> Given data:
▼

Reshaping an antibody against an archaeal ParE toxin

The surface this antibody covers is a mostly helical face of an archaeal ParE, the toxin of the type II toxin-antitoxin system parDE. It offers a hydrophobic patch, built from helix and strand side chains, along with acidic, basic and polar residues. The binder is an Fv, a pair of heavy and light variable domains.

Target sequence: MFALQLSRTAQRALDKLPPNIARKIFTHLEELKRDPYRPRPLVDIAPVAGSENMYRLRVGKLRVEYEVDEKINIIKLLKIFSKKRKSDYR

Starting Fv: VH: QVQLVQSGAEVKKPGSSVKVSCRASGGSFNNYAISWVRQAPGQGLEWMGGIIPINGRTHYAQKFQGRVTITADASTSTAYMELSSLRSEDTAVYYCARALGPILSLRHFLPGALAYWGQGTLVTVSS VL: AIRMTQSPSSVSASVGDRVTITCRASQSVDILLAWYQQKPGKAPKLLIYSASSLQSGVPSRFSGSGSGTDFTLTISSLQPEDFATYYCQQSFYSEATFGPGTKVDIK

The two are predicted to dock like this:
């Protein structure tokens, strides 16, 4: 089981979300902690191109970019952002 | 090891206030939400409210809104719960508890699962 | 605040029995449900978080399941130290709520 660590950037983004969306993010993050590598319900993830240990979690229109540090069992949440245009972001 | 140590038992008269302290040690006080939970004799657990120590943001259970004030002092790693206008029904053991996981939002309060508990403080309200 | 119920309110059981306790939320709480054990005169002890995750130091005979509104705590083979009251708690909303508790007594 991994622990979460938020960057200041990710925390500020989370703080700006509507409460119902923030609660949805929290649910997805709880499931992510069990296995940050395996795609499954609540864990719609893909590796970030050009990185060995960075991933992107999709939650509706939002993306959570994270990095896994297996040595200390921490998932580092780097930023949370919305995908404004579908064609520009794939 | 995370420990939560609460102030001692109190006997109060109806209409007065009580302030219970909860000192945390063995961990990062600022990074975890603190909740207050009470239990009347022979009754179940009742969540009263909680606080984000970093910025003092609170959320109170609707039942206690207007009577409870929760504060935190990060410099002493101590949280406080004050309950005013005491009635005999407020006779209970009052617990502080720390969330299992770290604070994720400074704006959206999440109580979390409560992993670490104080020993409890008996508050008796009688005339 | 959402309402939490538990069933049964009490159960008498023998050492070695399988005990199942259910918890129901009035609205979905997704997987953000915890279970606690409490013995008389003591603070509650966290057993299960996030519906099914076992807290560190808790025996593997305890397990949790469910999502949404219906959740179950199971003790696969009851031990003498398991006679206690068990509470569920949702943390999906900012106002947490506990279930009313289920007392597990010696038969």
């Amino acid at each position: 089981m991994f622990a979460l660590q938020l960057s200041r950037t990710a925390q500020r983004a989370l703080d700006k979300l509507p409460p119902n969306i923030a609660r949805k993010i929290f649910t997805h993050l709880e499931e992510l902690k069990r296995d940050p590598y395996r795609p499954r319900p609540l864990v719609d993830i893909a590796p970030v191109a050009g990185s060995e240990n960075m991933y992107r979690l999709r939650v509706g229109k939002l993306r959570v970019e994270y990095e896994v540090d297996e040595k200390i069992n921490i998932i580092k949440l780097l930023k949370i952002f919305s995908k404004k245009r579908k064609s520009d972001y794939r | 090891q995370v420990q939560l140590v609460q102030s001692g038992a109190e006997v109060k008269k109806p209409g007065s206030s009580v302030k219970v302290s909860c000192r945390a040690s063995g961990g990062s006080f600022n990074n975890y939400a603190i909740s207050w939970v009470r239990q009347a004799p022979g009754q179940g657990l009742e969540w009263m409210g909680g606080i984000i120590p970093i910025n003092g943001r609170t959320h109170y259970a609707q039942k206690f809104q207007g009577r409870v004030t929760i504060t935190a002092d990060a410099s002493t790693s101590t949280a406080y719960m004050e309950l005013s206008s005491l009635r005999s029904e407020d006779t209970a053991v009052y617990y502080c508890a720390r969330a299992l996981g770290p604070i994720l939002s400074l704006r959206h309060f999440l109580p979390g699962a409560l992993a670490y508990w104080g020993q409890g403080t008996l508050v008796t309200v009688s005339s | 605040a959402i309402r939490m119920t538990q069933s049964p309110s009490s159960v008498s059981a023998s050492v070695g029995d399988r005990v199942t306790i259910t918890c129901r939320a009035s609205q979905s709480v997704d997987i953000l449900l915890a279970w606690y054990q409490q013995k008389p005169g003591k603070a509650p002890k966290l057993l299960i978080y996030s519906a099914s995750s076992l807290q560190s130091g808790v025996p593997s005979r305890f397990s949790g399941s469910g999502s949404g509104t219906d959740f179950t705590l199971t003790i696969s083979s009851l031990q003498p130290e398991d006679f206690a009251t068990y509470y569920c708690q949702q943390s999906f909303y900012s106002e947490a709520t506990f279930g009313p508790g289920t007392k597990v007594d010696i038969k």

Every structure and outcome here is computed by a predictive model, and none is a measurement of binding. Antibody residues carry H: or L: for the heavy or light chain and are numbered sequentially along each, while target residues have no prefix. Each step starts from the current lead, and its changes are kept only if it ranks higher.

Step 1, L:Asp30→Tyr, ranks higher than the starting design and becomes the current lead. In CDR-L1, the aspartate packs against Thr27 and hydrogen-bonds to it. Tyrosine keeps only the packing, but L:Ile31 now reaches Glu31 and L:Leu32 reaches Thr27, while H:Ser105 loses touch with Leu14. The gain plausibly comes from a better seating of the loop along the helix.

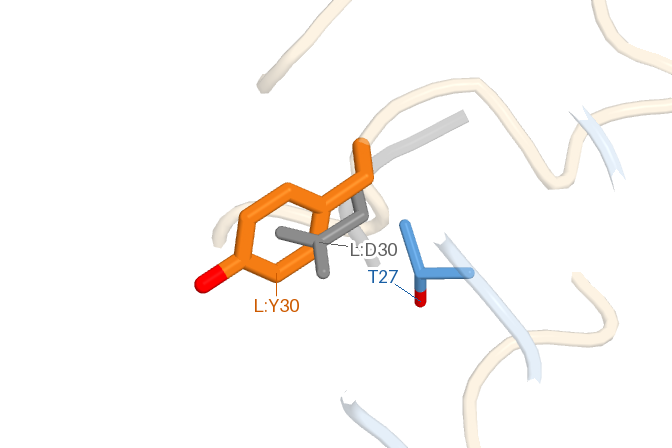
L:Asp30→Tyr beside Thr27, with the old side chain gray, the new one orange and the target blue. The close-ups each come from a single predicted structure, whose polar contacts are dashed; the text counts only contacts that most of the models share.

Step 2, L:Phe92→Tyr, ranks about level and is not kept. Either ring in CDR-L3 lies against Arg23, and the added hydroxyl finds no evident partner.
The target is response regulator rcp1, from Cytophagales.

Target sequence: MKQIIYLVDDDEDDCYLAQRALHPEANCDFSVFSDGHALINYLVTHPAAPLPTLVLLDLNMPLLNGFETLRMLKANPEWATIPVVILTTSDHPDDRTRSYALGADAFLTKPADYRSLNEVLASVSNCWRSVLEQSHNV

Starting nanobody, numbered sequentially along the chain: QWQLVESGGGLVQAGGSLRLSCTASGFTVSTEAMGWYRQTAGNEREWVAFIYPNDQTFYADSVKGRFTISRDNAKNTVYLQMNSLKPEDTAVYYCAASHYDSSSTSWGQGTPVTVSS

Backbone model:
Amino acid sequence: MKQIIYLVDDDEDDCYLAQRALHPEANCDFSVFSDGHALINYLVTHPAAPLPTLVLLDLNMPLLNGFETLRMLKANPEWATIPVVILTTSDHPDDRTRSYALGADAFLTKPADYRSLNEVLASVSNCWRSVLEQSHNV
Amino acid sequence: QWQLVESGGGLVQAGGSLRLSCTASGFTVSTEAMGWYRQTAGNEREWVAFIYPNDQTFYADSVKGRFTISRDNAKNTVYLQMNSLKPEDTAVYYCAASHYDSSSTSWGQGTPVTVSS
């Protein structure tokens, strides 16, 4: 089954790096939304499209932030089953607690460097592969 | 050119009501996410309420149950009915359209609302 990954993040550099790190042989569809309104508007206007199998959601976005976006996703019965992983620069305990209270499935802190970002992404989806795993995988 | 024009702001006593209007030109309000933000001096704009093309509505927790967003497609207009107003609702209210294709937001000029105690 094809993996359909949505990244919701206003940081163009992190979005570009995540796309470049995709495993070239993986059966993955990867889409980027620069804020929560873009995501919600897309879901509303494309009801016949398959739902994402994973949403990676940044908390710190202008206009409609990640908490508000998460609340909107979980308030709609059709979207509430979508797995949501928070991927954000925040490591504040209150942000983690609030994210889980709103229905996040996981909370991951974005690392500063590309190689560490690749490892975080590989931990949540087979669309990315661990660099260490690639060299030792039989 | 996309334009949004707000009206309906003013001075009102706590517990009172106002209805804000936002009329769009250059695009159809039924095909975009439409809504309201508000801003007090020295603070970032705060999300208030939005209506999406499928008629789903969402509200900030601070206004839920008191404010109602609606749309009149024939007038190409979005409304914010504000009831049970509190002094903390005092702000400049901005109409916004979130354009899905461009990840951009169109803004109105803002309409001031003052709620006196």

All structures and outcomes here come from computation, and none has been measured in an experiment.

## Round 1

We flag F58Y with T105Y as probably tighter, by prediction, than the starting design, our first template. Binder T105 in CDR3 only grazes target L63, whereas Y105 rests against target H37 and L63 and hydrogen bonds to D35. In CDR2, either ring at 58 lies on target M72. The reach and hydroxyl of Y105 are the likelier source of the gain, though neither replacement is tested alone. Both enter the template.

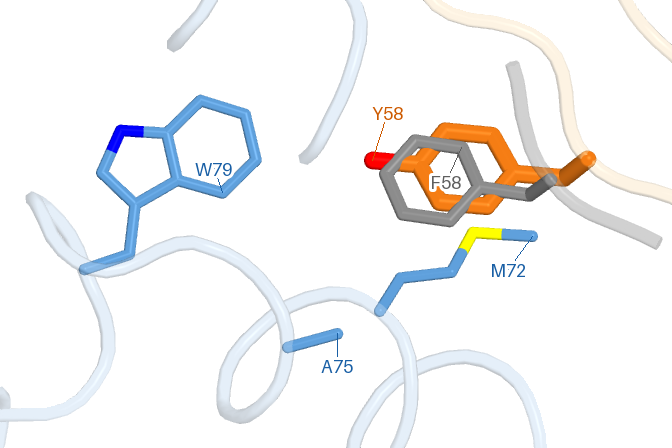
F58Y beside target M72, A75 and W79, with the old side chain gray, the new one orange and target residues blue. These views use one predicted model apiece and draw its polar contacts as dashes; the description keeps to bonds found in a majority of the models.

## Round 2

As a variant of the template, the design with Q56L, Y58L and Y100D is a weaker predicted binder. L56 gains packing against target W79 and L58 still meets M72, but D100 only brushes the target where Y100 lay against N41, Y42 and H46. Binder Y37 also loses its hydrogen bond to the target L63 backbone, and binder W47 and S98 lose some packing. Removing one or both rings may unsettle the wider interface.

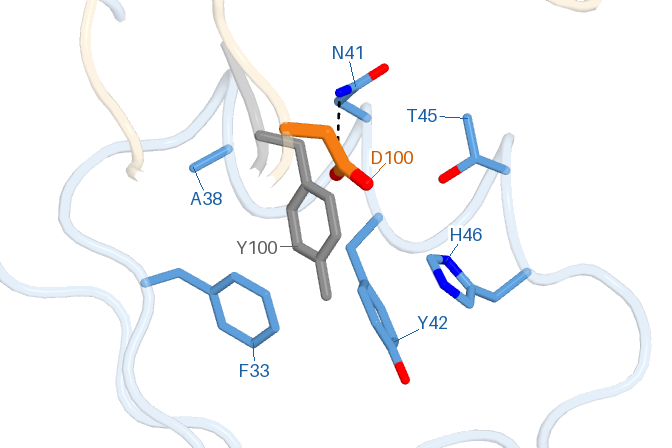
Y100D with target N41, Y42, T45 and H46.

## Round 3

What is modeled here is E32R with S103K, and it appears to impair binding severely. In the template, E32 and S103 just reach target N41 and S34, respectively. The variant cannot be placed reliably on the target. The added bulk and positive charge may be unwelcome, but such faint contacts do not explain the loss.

▲

> Directions for this task: Could you report how many lines of the listing contain the word "QWQLVESGGGLVQAGGSLRLSCTASGFTVSTEAMGWYRQTAGNEREWVAFIYPNDQTFYADSVKGRFTISRDNAKNTVYLQMNSLKPEDTAVYYCAASHYDSSSTSWGQGTPVTVSS"? Only the number is needed.

> Solution to the problem: 2